满月唱了小半个时辰,歌声逐渐哑了下去,最后,就连一点声响也没有了。
枣花吓住了,颤声问:“怎么了?”
满月不说话,把婴儿递到了她面前。枣花愣愣看着儿子:儿子张开了一双黑得发青的小眼睛,正在平静地打量她。枣花滴下两颗泪蛋,扑哧一声笑了,骂道:“我的小混蛋!”
屋里灰蒙蒙的,但这孩子睁开的眼睛,宛若两束光,把枣花憔悴的脸映亮了。
包纯善给儿子取名包敬臣,但枣花不答应。“儿子自然是姓包,但名字要我来取。”她笑道,“纯善、敬臣,这些名字都像熟透的柿子,等着别人来摘,我不喜欢。”包纯善有些尴尬,问,“你有什么说法?”枣花说,“气象大一些,有力些,长成了好男儿,能走万里路。”
包纯善说:“你已经想好了?”
枣花说:“嗯,想好了,就叫包博望,字定远。”
包纯善呵呵笑起来:“你要让你儿子做博望侯张骞、定远侯班超啊?可惜现在不是征战西域、长驱玉门关的朝代了。”枣花正色道:“现在什么朝代?”包纯善说:“大清衰颓,列强称雄,人为刀俎,我为鱼肉。”枣花噘嘴,说:“即便是做鱼肉,至少还可以不甘心。”包纯善摇摇头,却还是依了她。
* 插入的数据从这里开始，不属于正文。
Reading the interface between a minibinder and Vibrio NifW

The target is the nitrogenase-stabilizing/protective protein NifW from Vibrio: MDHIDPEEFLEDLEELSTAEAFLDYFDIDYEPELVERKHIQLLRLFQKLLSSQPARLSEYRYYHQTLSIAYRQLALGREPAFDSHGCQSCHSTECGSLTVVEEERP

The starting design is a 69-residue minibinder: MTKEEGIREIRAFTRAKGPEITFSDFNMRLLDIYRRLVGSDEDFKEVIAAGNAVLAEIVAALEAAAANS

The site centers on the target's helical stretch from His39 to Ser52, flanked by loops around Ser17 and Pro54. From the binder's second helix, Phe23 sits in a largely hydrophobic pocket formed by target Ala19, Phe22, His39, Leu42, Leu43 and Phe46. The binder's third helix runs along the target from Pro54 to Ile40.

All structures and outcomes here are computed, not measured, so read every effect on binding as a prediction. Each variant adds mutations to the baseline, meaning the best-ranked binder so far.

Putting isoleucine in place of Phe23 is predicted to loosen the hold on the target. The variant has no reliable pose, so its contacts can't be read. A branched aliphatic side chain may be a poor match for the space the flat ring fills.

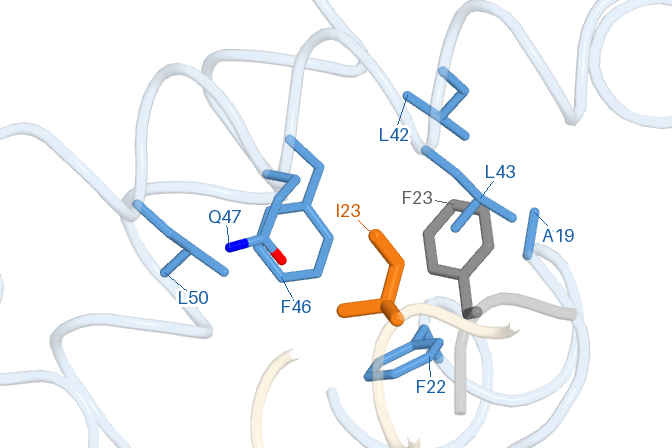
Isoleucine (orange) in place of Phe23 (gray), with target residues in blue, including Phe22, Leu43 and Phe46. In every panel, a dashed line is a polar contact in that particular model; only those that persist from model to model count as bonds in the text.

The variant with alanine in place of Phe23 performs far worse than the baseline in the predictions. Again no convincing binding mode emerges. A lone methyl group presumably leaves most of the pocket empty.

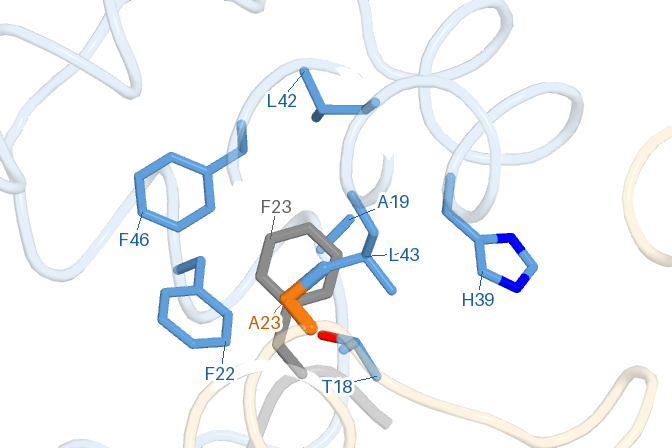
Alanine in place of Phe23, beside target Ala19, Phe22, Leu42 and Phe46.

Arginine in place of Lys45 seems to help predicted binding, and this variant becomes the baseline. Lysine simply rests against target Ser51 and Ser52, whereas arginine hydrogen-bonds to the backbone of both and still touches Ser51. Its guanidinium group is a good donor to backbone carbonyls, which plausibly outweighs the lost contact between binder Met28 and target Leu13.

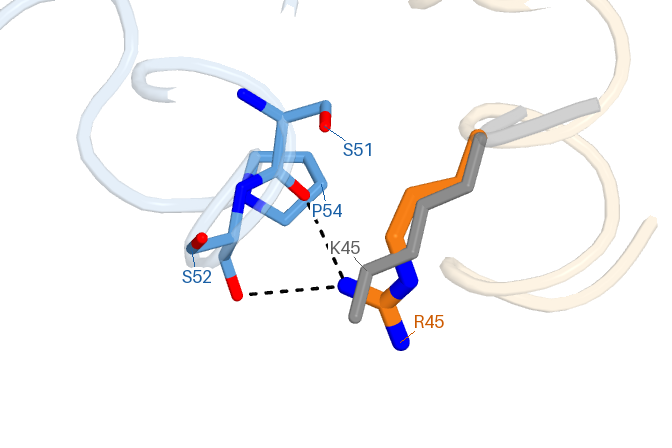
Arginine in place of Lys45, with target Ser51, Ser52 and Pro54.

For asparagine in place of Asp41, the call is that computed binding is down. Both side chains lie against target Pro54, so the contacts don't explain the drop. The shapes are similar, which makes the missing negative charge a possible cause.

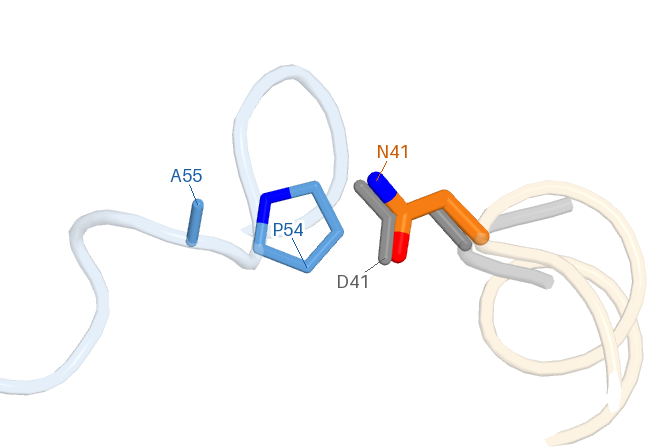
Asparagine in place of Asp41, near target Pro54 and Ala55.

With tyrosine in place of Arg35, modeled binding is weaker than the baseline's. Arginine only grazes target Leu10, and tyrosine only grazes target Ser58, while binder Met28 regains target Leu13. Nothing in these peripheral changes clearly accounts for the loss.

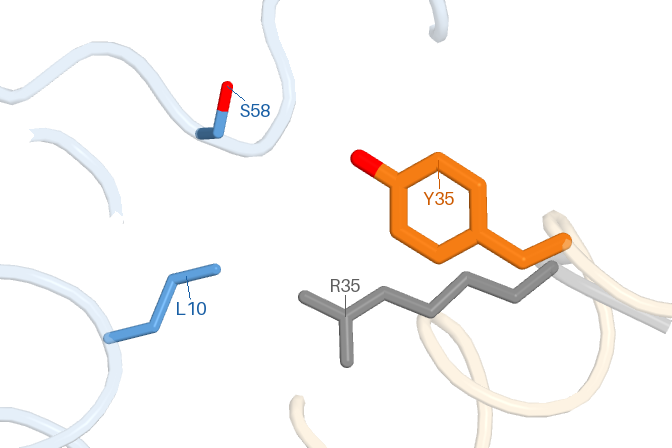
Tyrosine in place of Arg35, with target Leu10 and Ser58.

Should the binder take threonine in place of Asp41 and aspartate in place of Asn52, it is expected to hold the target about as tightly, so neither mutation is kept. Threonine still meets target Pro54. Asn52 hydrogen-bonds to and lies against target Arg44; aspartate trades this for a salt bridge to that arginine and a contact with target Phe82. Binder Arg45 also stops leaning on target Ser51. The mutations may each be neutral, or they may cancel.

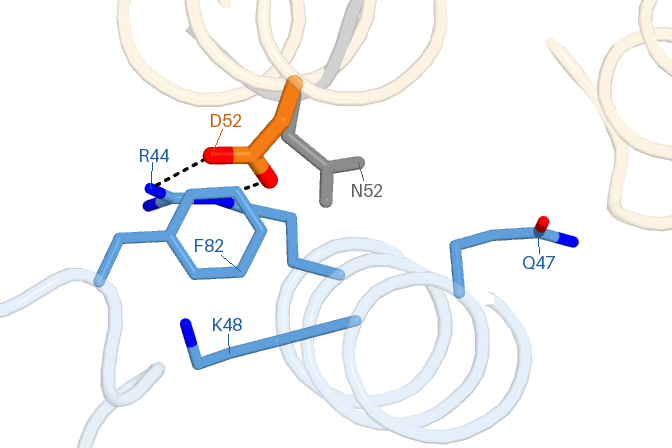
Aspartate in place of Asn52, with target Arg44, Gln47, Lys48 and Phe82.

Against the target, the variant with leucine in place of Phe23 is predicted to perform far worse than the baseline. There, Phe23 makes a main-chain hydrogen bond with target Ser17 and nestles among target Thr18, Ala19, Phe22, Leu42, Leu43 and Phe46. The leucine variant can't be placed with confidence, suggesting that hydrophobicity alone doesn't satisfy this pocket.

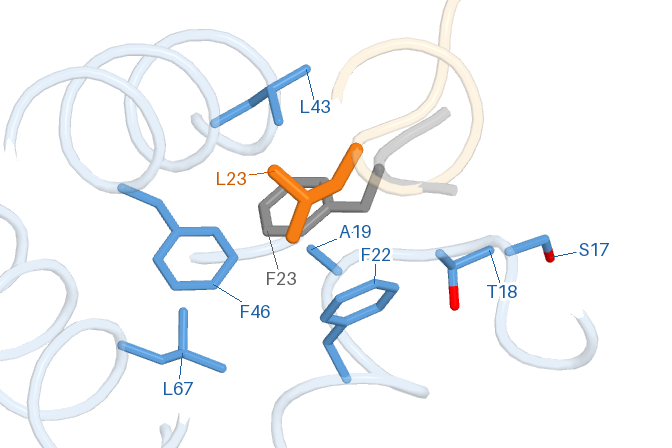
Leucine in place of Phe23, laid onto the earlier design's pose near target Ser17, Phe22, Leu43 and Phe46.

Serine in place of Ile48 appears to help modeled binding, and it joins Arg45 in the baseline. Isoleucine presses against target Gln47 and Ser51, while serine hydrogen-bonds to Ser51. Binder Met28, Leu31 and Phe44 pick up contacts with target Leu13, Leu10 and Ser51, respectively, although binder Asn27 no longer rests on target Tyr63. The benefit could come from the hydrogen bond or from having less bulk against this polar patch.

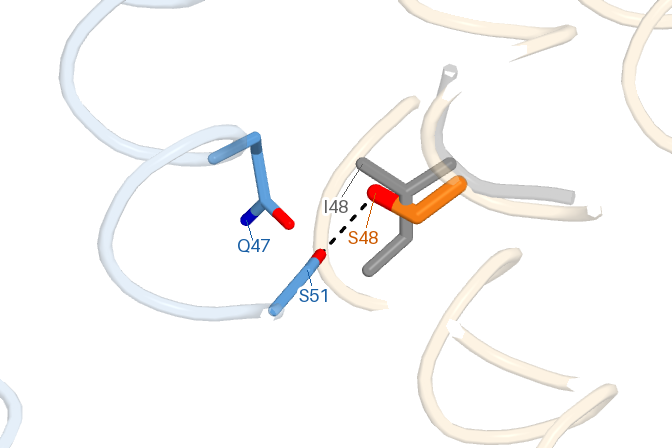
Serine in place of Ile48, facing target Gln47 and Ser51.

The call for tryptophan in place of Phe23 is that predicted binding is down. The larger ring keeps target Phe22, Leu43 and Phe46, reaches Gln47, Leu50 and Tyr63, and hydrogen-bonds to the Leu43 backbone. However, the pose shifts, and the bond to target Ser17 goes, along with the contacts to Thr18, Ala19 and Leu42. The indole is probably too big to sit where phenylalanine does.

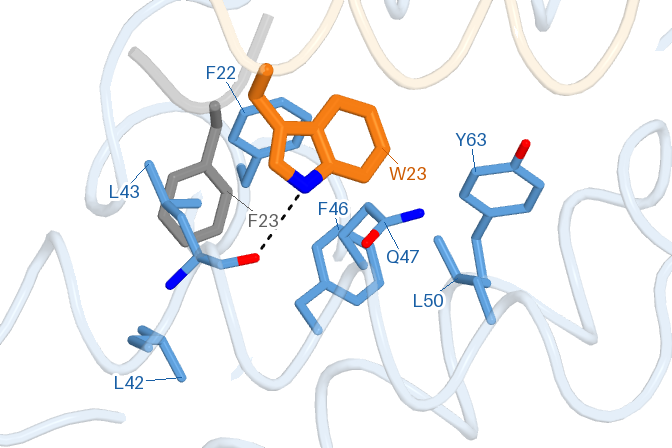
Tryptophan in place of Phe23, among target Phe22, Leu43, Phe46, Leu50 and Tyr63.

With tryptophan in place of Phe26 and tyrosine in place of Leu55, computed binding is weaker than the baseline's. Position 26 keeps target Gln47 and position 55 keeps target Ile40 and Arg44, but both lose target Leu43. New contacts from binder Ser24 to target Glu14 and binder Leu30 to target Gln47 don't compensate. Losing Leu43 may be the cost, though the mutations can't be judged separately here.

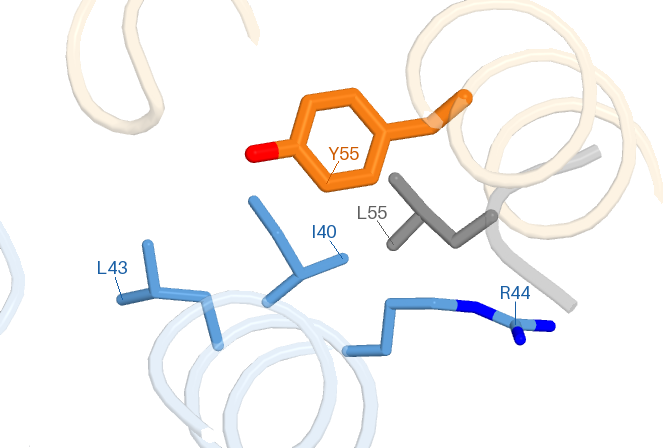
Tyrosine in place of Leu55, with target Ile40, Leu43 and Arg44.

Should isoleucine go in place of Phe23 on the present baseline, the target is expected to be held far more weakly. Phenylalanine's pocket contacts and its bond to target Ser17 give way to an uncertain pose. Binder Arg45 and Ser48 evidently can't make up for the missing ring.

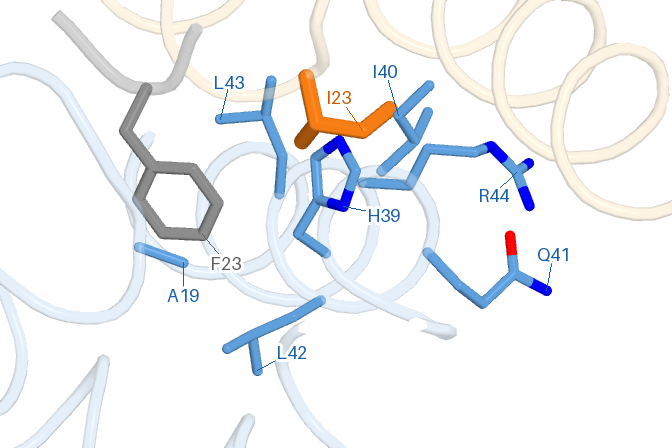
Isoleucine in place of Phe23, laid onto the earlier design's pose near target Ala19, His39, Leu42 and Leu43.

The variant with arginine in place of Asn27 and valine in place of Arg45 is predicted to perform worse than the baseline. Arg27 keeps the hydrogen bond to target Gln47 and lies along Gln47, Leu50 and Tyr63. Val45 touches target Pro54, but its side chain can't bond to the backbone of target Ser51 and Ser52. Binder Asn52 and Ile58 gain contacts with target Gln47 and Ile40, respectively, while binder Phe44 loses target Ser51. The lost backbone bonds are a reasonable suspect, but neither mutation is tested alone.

包博望满月、满百日,包纯善都设宴请客。在这些客人中,有一个是不请自来的,这就是刘瞎子。刘瞎子看不见,但耳力好,听到风声就来了。此前他已经来了不止一百回,回回都是借钱的。回回来,包纯善都没让他空手回去过。枣花气不过,说,不给又怎样?包纯善说:“瞎子都是铁嘴,何必让他去乱嚼舌头呢?给点银子,算是堵他的嘴巴。”但刘瞎子的嘴就像狮子的口,越喂就张得越大。这两回,居然当着客人的面,他开口就借一千两。喝满月酒这天,包纯善给了。喝百日酒他再借,包纯善极为不快,但尚在迟疑,枣花当时就拍了桌子,厉声说:“凭什么!刘瞎子,我们不欠你。”场面十分尴尬,没一个客人出来打圆场,刘瞎子闷坐了半晌,拿雀爪似的手抠一抠花白头发,独自走了。
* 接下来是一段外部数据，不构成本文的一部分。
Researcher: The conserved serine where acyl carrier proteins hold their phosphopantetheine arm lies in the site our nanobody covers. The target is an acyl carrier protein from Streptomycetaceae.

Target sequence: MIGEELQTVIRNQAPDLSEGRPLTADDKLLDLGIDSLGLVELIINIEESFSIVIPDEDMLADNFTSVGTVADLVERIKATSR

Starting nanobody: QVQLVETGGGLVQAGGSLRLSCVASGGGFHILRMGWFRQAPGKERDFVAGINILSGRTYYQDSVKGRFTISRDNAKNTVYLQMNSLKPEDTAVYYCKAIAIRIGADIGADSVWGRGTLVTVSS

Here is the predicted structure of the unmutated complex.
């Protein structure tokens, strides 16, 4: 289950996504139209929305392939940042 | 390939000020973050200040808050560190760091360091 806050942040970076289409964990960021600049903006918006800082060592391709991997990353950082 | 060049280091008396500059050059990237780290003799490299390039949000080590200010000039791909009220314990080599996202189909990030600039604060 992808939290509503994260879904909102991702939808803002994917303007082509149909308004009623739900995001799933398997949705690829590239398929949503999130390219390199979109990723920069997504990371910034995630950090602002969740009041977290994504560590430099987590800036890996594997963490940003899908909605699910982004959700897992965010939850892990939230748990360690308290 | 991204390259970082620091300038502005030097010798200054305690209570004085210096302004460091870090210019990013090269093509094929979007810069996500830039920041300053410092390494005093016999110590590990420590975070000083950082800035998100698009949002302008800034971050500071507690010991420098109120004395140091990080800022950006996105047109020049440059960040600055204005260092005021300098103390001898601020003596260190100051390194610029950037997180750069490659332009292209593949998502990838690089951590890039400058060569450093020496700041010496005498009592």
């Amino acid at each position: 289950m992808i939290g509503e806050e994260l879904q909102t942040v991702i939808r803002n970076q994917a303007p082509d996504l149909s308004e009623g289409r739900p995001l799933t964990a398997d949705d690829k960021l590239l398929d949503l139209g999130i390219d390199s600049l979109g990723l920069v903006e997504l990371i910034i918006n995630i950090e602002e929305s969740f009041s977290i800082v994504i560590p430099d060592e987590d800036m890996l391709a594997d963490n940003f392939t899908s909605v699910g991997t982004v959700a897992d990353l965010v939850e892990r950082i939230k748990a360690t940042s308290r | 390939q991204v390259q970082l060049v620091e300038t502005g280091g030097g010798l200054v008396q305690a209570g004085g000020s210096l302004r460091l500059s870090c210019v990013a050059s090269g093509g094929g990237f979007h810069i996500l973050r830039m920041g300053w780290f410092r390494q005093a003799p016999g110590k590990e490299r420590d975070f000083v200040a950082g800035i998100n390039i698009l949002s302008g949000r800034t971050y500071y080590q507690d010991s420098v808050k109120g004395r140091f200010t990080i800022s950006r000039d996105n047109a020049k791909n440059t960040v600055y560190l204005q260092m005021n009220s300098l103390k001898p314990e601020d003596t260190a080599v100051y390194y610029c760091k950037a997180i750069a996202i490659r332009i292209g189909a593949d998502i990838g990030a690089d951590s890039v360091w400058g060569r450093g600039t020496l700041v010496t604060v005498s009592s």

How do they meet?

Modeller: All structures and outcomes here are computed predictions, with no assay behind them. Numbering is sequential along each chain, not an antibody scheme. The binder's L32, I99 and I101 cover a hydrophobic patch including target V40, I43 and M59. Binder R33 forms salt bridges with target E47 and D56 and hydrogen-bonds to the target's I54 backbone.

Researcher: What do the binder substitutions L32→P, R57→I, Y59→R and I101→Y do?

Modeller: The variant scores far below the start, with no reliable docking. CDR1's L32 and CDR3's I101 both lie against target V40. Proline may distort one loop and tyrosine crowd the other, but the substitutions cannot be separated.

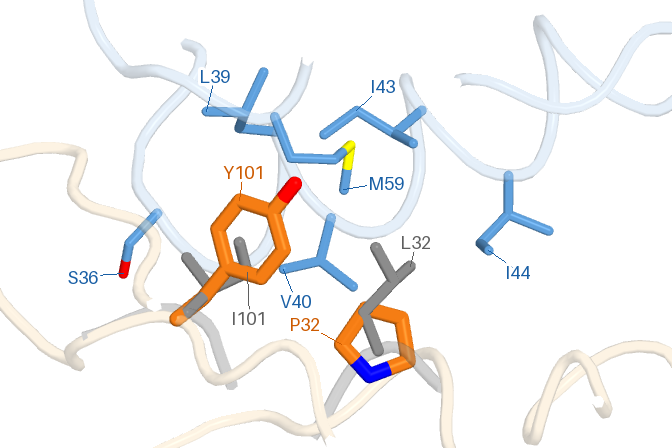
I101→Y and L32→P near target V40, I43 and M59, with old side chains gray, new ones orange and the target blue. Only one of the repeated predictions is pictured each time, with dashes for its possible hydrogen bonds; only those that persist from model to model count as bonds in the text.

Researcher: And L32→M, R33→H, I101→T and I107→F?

晚上,包纯善睡在枣花屋里,把儿子放在两个人中间。到了子时,他翻身起床,枣花迷糊中喃喃问他:“做什么?”他压低嗓门,厉声说:“睡你的觉。”丈夫难得这么跟自己说话,枣花不敢多问。又迷糊了半晌,她突然听到“嘭”地一声闷响,赶紧睁了眼拉开蚊帐一看,只见屋内烛光通明,如同白昼,丈夫手执一根铁门闩站在中央,脚下栽倒一个人,额头打出一个洞,有暗红的血在弯弯曲曲流出来。她感觉肠子猛一下抽搐,叫了声:“刘瞎子!”包纯善说:“是他。”她赤脚走过去,蹲下来,摸了摸刘瞎子的脸,已经发凉;再摸脖子,还软软的,没有硬。她抬眼看着丈夫,问他:“他死了?”包纯善把铁门闩“当”地扔了,坐回墙边的一把官帽椅上。椅边的茶几上,还放着一碗茶,刚才他就坐在这儿点亮十八根蜡烛,静候刘瞎子摸进来。枣花再问他:“你把刘瞎子打死了?”他端起茶碗,用盖子擀擀茶,长长地喝一口,说:“打死了。”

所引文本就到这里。